Les courses s’enchaînent et seules les deux guerres mondiales auront raison de la montée de Pikes Peak, logiquement interrompue pendant les conflits mondiaux. Entre temps, un illuminé prénommé Bill Williams tente un pari fou : pousser une cacahuète en haut de Pikes Peak avec… le nez. Une histoire de pari stupide à 500 dollars avec un ami qui lui expliquait qu’il n’arriverait pas à aller là haut en moins de 200 jours.

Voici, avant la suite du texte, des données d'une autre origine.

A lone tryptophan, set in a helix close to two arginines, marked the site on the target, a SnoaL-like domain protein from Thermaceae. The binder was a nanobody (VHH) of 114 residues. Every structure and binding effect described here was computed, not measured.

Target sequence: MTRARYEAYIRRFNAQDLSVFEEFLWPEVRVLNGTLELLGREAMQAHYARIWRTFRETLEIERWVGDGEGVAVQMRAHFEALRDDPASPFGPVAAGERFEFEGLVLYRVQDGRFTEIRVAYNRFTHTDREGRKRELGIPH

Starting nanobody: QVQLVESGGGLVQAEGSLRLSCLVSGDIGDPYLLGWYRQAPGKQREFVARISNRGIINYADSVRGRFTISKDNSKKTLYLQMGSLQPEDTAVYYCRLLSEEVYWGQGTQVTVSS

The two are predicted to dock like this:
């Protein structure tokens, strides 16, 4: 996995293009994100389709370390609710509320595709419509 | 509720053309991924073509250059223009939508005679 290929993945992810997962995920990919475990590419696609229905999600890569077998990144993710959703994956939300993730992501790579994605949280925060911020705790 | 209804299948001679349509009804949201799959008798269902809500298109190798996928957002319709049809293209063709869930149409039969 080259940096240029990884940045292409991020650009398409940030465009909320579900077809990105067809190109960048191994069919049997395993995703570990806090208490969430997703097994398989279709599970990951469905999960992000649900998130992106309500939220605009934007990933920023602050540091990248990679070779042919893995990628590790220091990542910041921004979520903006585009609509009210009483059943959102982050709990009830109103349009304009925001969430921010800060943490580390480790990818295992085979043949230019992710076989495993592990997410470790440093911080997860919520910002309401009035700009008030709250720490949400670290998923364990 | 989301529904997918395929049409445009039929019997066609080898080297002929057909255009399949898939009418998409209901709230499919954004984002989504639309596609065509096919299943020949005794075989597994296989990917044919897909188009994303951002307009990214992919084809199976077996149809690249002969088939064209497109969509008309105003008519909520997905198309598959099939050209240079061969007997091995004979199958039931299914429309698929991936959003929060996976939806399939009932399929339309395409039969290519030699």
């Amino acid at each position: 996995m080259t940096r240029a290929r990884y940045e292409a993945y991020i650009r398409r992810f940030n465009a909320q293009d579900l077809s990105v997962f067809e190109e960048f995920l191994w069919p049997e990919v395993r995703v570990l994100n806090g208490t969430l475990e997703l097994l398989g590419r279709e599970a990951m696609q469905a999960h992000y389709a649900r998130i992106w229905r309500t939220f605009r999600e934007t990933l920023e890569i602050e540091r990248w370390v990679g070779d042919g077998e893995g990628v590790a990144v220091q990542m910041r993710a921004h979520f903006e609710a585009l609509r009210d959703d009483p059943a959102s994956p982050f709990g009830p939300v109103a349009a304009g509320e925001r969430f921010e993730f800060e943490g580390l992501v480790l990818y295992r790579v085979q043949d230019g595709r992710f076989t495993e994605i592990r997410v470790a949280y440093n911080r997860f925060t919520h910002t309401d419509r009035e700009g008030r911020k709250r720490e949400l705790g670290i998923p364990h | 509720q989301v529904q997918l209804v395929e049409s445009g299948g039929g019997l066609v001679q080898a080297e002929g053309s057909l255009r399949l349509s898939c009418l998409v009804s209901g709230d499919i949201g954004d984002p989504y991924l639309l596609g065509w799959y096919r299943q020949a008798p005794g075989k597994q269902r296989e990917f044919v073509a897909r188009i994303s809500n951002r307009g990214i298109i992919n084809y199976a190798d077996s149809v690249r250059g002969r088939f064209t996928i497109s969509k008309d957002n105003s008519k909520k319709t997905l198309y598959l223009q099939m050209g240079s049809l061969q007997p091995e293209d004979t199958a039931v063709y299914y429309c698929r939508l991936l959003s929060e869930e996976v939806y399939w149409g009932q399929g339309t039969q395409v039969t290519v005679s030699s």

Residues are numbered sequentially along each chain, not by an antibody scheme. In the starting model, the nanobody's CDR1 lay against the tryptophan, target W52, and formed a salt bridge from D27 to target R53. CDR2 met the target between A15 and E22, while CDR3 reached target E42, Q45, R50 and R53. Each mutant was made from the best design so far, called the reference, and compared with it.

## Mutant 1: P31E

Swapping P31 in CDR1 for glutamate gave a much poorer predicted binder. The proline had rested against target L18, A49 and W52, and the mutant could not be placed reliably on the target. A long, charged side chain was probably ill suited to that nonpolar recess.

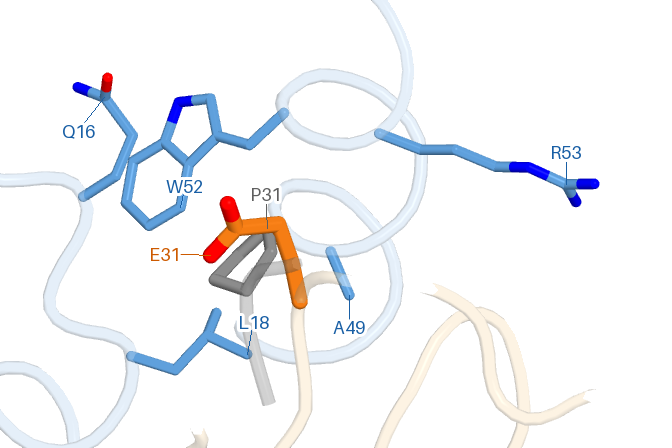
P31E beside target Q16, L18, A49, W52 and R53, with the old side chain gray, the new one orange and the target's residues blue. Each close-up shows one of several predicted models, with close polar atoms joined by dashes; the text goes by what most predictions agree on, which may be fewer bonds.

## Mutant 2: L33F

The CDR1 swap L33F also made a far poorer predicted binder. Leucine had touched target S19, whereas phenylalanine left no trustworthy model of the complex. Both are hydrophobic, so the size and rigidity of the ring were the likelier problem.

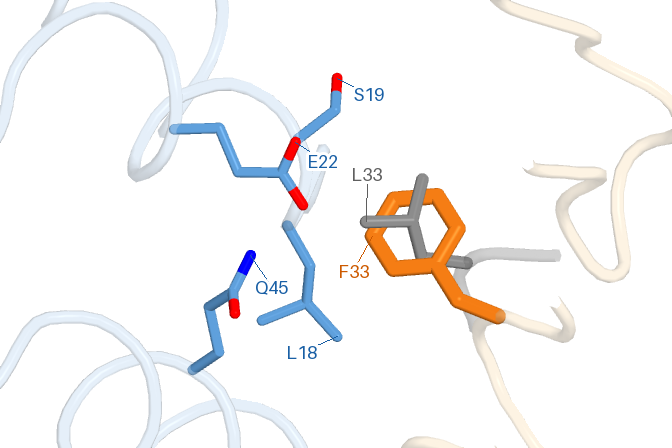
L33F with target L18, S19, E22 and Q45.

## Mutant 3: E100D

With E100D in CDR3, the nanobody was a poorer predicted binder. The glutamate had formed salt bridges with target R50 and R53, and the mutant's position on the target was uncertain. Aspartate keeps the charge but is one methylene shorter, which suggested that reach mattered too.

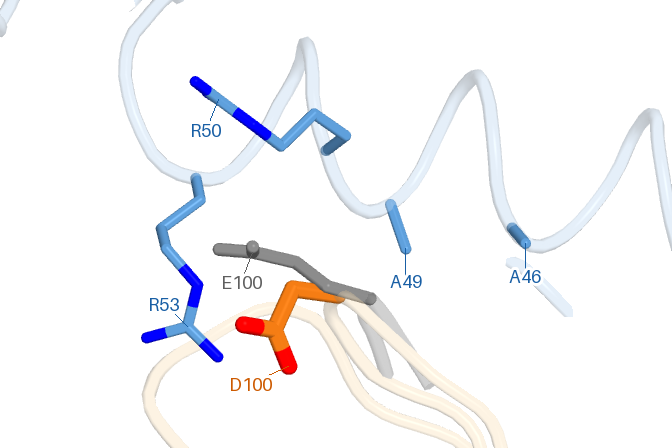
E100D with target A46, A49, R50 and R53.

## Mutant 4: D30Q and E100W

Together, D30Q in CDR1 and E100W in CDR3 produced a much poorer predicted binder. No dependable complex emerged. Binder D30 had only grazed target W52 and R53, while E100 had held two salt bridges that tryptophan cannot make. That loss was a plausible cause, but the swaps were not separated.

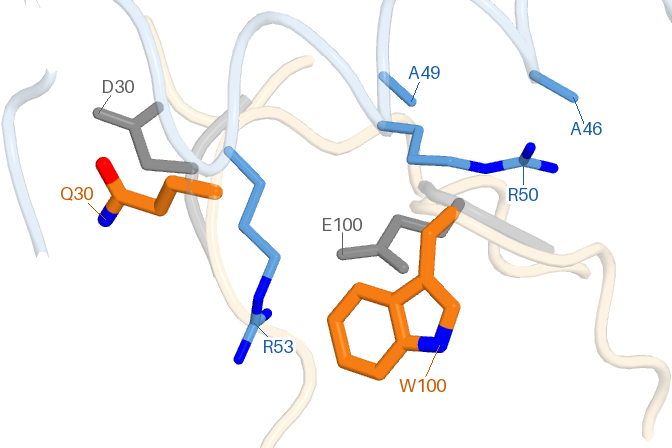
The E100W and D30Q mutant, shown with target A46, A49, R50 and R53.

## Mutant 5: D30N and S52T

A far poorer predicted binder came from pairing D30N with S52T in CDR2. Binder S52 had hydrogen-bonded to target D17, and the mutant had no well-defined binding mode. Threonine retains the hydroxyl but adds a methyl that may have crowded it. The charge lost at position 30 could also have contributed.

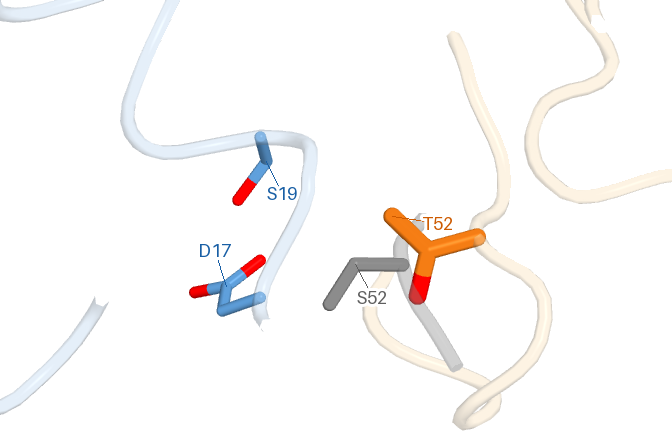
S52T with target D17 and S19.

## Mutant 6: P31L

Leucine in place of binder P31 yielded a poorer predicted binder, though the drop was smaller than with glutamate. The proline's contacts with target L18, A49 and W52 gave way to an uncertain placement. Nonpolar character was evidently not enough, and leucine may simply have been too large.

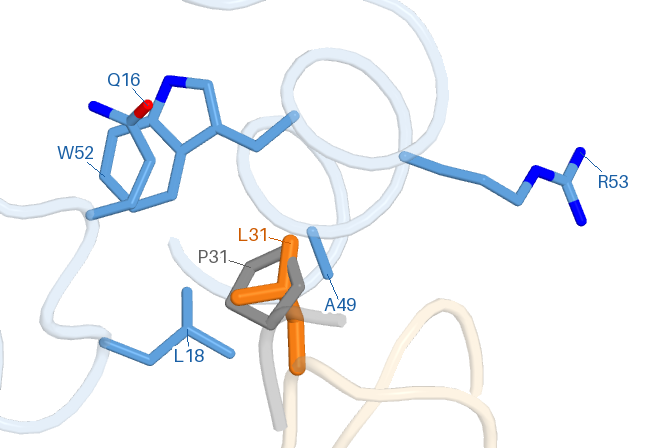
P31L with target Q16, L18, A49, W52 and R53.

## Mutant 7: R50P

L’homme installe une prothèse sur son pif pour pousser, à quatre pattes et en ligne, la cacahuète tout en haut du désormais mythique mont du Colorado. Bill Williams mettra 21 jours pour atteindre le sommet, après avoir usé 150 cacahuètes, et des dizaines de pantalons…
Arrivée des étrangers…
Au début des années 80 arrive la vague européenne. Michèle Mouton d’abord, sur une Audi Quattro, la Française affichant un temps d’un peu plus de 11 minutes. Et puis Ari Vatanen, avec sa fameuse montée en Peugeot 405 Turbo 16, main levée pour s’abriter du soleil aveuglant sur les derniers lacets. C’est aussi une période où les Japonais commencent à montrer de l’intérêt pour Pikes Peak. Un certain Nobuhiro Tajima se met en tête de gravir la montagne et ses 20 km à bord d’une Suzuki. Sur le papier, rien de bien affolant, mais son Escudo est un engin démoniaque.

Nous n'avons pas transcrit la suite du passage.